> Problem statement
Your answer should be the number of lines in the listing that hold the string "which", with no other words.

> Material for the task
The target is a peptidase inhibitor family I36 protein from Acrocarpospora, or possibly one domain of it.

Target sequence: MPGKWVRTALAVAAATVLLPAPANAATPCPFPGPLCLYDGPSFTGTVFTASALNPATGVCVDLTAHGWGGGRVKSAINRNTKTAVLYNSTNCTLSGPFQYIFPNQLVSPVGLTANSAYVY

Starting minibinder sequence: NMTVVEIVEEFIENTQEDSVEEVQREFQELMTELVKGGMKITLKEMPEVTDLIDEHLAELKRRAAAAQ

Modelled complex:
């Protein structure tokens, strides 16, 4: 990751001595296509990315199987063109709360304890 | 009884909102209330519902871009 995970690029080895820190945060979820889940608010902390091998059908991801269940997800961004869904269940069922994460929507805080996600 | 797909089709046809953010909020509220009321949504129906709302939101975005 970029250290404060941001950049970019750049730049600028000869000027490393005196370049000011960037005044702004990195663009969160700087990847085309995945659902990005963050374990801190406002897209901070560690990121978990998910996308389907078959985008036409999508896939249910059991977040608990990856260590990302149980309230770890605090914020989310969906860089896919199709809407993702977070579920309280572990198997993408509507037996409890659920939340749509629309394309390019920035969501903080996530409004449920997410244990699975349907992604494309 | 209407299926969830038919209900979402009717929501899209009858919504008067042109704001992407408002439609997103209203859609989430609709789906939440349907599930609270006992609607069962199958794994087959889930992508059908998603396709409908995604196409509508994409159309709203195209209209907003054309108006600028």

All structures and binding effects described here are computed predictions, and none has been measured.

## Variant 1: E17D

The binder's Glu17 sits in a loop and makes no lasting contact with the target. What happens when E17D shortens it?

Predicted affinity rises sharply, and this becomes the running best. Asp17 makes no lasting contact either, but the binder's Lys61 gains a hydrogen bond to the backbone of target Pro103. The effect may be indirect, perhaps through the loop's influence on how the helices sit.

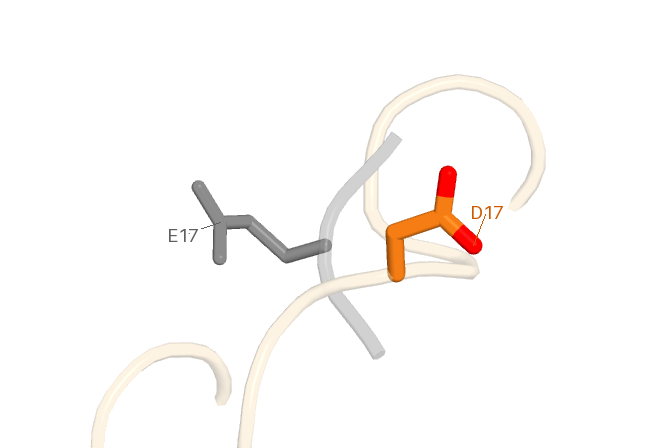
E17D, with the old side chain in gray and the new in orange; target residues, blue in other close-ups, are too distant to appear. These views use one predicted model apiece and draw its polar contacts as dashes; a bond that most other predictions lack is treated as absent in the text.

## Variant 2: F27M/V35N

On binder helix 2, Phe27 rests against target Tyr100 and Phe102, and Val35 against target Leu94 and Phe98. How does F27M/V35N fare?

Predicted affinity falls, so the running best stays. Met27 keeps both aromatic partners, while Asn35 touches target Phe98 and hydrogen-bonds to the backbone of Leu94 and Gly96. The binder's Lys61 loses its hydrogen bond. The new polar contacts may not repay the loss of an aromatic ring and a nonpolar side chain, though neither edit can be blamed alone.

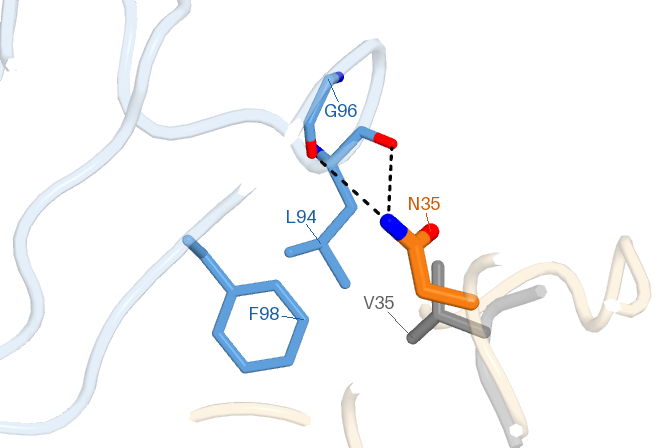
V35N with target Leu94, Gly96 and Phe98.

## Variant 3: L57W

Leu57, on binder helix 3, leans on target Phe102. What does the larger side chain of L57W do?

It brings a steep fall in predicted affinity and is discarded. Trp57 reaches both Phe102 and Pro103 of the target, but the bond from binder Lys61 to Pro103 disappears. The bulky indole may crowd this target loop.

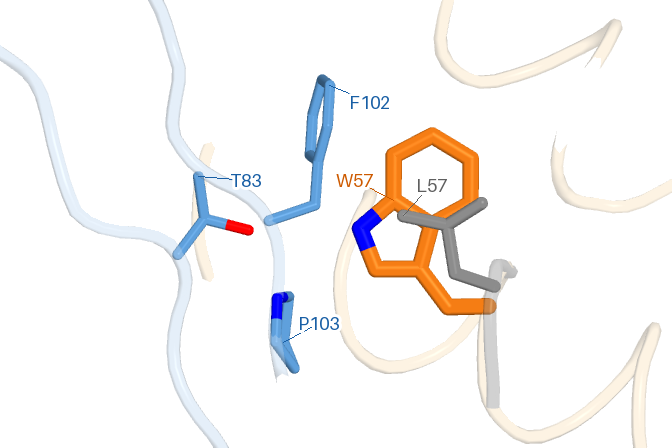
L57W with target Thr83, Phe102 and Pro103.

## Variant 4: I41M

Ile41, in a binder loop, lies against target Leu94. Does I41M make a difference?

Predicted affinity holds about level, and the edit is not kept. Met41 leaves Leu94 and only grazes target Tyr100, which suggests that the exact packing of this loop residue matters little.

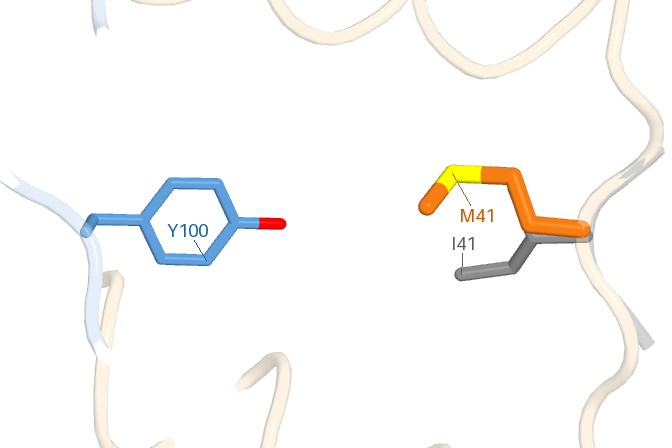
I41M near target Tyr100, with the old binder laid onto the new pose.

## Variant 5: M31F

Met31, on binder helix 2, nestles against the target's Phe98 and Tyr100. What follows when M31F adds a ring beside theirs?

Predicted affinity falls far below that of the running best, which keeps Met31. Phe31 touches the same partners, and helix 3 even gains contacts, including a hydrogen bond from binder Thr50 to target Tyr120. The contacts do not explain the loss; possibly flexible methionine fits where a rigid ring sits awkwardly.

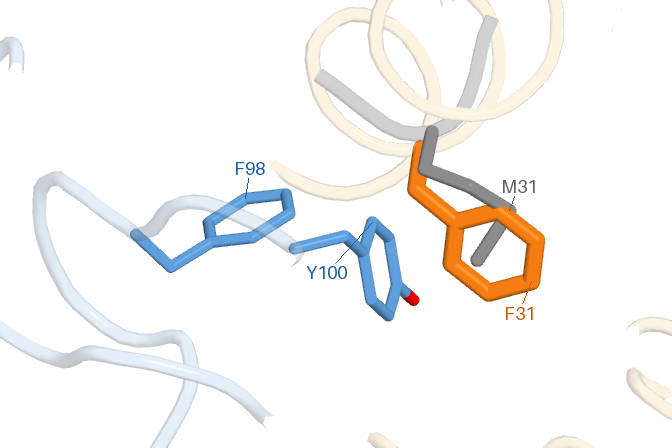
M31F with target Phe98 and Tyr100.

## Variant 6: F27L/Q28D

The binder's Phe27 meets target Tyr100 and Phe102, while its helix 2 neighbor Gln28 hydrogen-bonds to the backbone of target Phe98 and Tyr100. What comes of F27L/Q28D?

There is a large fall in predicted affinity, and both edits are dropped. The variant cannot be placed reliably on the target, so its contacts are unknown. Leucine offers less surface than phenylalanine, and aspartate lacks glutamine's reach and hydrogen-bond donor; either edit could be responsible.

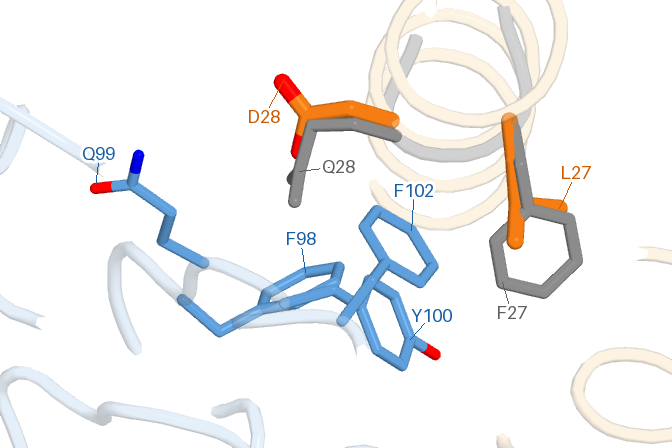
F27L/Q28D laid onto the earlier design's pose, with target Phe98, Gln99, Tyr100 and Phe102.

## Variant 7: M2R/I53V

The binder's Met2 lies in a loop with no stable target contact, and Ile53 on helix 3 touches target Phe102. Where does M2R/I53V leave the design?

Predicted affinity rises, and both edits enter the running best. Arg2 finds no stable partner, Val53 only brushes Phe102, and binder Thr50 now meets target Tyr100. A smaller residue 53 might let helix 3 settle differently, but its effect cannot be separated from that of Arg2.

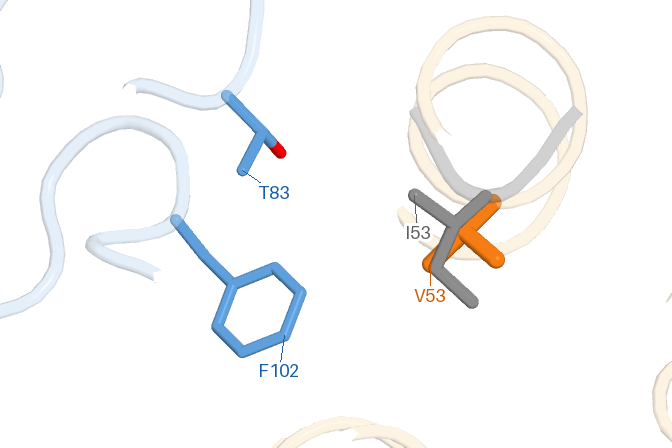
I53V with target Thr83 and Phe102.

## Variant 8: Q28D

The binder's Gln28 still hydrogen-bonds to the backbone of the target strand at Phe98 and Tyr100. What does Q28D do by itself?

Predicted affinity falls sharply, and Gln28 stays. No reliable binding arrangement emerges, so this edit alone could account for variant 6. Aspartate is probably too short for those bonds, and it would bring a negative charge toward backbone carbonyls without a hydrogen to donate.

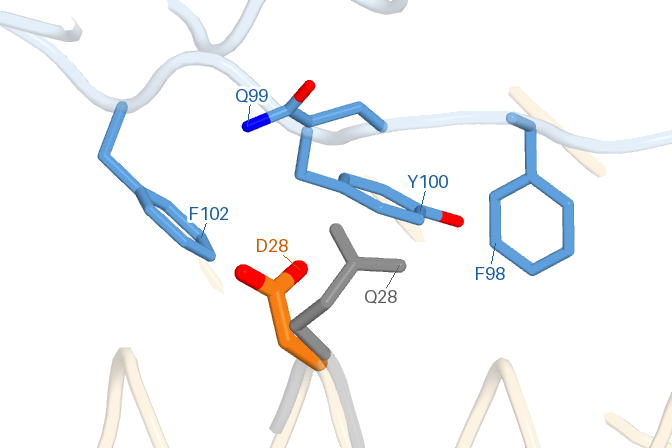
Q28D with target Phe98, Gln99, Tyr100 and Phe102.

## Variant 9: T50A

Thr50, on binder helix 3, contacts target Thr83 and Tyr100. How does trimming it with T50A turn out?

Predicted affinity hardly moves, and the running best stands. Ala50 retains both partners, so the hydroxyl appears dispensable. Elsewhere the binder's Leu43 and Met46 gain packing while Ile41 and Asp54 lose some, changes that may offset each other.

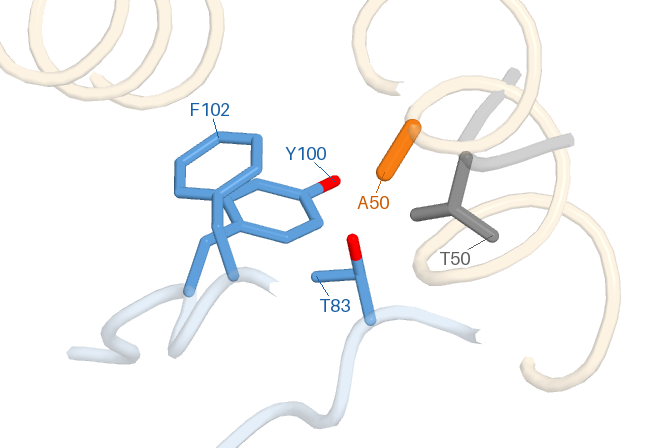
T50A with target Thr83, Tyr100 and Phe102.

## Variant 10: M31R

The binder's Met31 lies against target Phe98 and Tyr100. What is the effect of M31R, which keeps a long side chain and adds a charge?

> Answer section
3